By Roberta Gubbins
Legal News
"There was a time when I rejected comparing mass incarceration with Jim Crow. And I once thought that people who made those kinds of claims were doing more harm than good," said Dr. Michelle Alexander, speaker at Thomas M. Cooley Law School as it marked Martin Luther King Day on January 17th.
"What a difference a decade makes," she said, "for after years of working as a civil rights lawyer attempting to assist people who (after serving their time) were trying to re-enter into society" her eyes were opened to the real issue.
"As a criminal," she writes in the introduction to her book, "The New Jim Crow, Mass Incarceration in the Age of Colorblindness," you have scarcely more rights and, arguably less respect, than a black man living in Alabama at the height of Jim Crow. We have not ended racial caste in America, we have merely redesigned it."
Alexander came to realize while serving as a civil rights lawyer with the ACLU in California, that society now can legally discriminate against felons, denying them the right to vote, to work, to housing, to food stamps and other forms of public assistance.
Alexander related the following facts found in the course of her research:
* More African American adults are under correctional control than were enslaved in 1850, the decade before the Civil War began
* As of 2004, more black men were denied the right to vote, than in 1870, when there were poll taxes and literacy tests.
* A black child born today has less of a chance of being raised by both parents than a black child born during slavery.
* In large American cities today, more than half of the men have criminal records.
While crime rates "are generally at historical lows, incarceration rates, especially black incarceration rates have consistently soared."
The cause of the rise in incarceration rates, Alexander notes, is the "War on Drugs" and the "get tough" sentencing movement.
"For example, between 1985 and 2000, the period of the most dramatic expansion in the prison system, nearly two thirds of the increase in the Federal prison population was drug related offenses. More than half of the state prison population are drug convictions alone."
What can be done about this problem?
"We've got to begin by telling the whole truth," Alexander said. "We have to admit out loud that we as a nation have managed to rebirth a caste like system in this country."
This truth, she urged, must be told in "our churches, our schools, our community centers, and in our halls of power so that a great awakening can occur."
That means, explained Alexander, ending the drug war and shifting to a public health model rather than incarceration, using education and jobs to rehabilitate and restore, rather than punishment.
"We must end this notion that criminals are them, not us. Instead say, 'there but for the grace of God go I.' We must get to work to end this system as a whole. It is not enough to express concern one by one, we have to be willing to work for the end of this system of mass incarceration."
"If this feels too overwhelming, she said, "keep in mind that all these rules and laws rest on the same core belief that some of us are not worthy of care and compassion."
"A multi-racial, multi-ethnic human rights movement must occur, a movement that takes seriously the humanity of all people," she concluded. "Our task is to end the history and cycle of caste in America."

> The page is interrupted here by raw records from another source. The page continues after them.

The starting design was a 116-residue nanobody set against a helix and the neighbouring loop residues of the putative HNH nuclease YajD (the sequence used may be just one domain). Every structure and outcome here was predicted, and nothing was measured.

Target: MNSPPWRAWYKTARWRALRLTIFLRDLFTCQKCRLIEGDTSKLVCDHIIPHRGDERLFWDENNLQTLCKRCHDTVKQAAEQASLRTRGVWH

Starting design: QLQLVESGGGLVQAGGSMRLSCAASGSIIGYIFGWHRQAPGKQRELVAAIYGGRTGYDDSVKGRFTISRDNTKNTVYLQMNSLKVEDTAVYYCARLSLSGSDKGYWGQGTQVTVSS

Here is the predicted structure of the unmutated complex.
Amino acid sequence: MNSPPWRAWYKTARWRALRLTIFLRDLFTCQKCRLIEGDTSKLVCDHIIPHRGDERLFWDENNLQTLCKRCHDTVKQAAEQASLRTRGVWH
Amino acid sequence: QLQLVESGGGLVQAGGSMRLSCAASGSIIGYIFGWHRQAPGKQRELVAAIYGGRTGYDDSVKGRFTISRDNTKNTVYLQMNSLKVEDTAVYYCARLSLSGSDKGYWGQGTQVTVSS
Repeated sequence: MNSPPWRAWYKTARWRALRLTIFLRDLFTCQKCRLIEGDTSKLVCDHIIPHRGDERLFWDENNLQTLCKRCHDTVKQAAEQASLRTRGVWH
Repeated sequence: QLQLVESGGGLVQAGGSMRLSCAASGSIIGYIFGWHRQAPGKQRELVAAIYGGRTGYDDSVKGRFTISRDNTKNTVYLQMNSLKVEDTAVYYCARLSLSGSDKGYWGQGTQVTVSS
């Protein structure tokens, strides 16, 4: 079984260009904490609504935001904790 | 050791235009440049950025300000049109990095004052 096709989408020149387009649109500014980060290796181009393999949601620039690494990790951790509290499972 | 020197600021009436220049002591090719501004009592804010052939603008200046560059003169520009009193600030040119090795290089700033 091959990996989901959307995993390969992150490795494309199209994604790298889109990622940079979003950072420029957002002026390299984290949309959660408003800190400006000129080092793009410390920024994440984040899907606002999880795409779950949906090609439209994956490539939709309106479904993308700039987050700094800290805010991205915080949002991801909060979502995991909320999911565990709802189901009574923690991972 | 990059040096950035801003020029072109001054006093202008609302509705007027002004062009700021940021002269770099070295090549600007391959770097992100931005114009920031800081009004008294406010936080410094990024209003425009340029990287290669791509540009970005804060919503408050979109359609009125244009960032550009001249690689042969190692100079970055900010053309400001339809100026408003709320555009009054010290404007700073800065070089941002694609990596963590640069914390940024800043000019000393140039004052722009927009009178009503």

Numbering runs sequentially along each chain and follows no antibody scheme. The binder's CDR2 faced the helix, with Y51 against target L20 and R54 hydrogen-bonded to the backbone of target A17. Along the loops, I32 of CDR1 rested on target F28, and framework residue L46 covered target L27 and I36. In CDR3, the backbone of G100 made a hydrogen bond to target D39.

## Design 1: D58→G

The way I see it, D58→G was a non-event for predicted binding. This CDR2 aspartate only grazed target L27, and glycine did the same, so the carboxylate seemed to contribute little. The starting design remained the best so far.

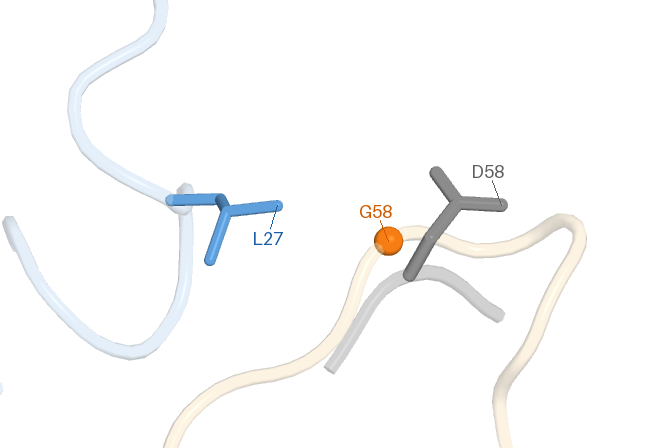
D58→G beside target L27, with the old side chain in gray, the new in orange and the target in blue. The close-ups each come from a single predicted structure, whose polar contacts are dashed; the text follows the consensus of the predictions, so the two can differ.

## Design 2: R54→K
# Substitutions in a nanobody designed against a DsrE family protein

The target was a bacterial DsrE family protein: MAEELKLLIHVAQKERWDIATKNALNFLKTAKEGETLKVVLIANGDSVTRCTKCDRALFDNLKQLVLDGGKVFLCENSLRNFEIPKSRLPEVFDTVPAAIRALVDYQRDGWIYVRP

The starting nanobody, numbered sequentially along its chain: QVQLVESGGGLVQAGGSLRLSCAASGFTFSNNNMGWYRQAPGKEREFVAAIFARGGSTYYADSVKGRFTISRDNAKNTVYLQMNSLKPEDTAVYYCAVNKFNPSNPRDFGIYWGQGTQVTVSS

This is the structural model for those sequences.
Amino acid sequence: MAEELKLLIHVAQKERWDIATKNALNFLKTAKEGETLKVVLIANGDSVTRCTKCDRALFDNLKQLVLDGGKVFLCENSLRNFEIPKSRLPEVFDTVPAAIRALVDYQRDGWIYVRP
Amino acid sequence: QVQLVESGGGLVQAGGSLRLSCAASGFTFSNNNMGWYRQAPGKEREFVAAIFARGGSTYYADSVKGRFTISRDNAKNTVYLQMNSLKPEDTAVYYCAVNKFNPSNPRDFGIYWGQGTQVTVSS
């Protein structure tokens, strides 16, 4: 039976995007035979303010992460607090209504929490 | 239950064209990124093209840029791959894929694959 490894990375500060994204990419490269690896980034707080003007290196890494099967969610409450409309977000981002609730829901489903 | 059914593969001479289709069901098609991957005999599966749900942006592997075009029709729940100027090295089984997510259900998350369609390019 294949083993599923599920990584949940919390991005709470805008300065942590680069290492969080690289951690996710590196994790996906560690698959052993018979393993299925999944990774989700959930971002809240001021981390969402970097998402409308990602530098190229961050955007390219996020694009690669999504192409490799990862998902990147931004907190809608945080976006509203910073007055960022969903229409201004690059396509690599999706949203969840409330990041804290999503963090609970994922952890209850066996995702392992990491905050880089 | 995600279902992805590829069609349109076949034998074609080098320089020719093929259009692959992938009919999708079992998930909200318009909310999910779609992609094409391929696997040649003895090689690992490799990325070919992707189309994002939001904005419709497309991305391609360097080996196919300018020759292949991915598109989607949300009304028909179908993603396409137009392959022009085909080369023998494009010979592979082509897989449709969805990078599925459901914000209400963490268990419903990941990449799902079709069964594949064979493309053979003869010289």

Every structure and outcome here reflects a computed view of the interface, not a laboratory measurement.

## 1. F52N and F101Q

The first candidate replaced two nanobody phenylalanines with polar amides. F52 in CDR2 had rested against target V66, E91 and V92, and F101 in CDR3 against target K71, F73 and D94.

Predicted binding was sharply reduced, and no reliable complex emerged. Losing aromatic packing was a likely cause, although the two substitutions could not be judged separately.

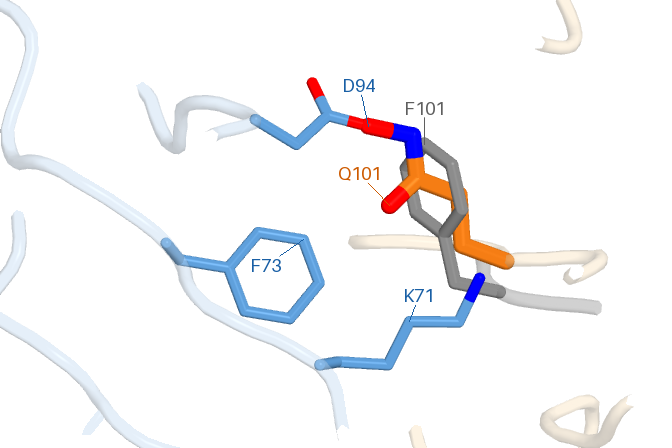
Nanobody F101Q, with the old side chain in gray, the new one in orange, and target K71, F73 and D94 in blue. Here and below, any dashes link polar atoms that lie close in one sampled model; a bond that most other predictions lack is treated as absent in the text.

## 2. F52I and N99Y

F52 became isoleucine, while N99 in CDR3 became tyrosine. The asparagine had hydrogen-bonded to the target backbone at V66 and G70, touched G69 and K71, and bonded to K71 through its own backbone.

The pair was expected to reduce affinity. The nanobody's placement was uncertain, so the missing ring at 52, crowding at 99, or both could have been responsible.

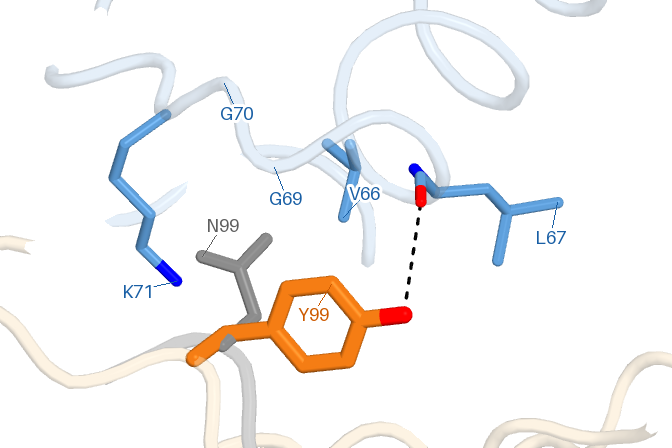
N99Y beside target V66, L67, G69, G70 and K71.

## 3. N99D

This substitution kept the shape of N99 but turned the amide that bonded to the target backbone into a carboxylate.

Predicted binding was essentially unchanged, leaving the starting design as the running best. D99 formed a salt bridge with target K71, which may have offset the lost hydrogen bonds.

President and Dean of Cooley Law School in his welcoming remarks noted that Thomas M. Cooley Law School enrolls 1052 minority students and has more than double the African-American enrollment of the four other Michigan law schools combined. This is in keeping the school's mission "to provide access to the study of law."
Other speakers included Tammye Coles, Jack and Jill of America; Hon. Alma Wheeler Smith, former Michigan Senator and State Representative; Rene Canady, Ingham County Health Department; Hon. Fred Durhal Jr., Michigan State Representative. Cooley Law School Singers for the event were Rachael Hayes and Brian Smith.
Michelle Alexander is a graduate of Stanford Law School and Vanderbilt University. Following law school, she clerked for Justice Harry A. Blackmun on the United States Supreme Court, and for Chief Judge Abner Mikva on the United States Court of Appeals for the D.C. Circuit.
Alexander joined the OSU faculty in 2005. She holds a joint appointment with the Moritz College of Law and the Kirwan Institute for the Study of Race and Ethnicity. Prior to joining the OSU faculty, she was a member of the Stanford Law School faculty, where she served as Director of the Civil Rights Clinic. Her book is in its tenth printing.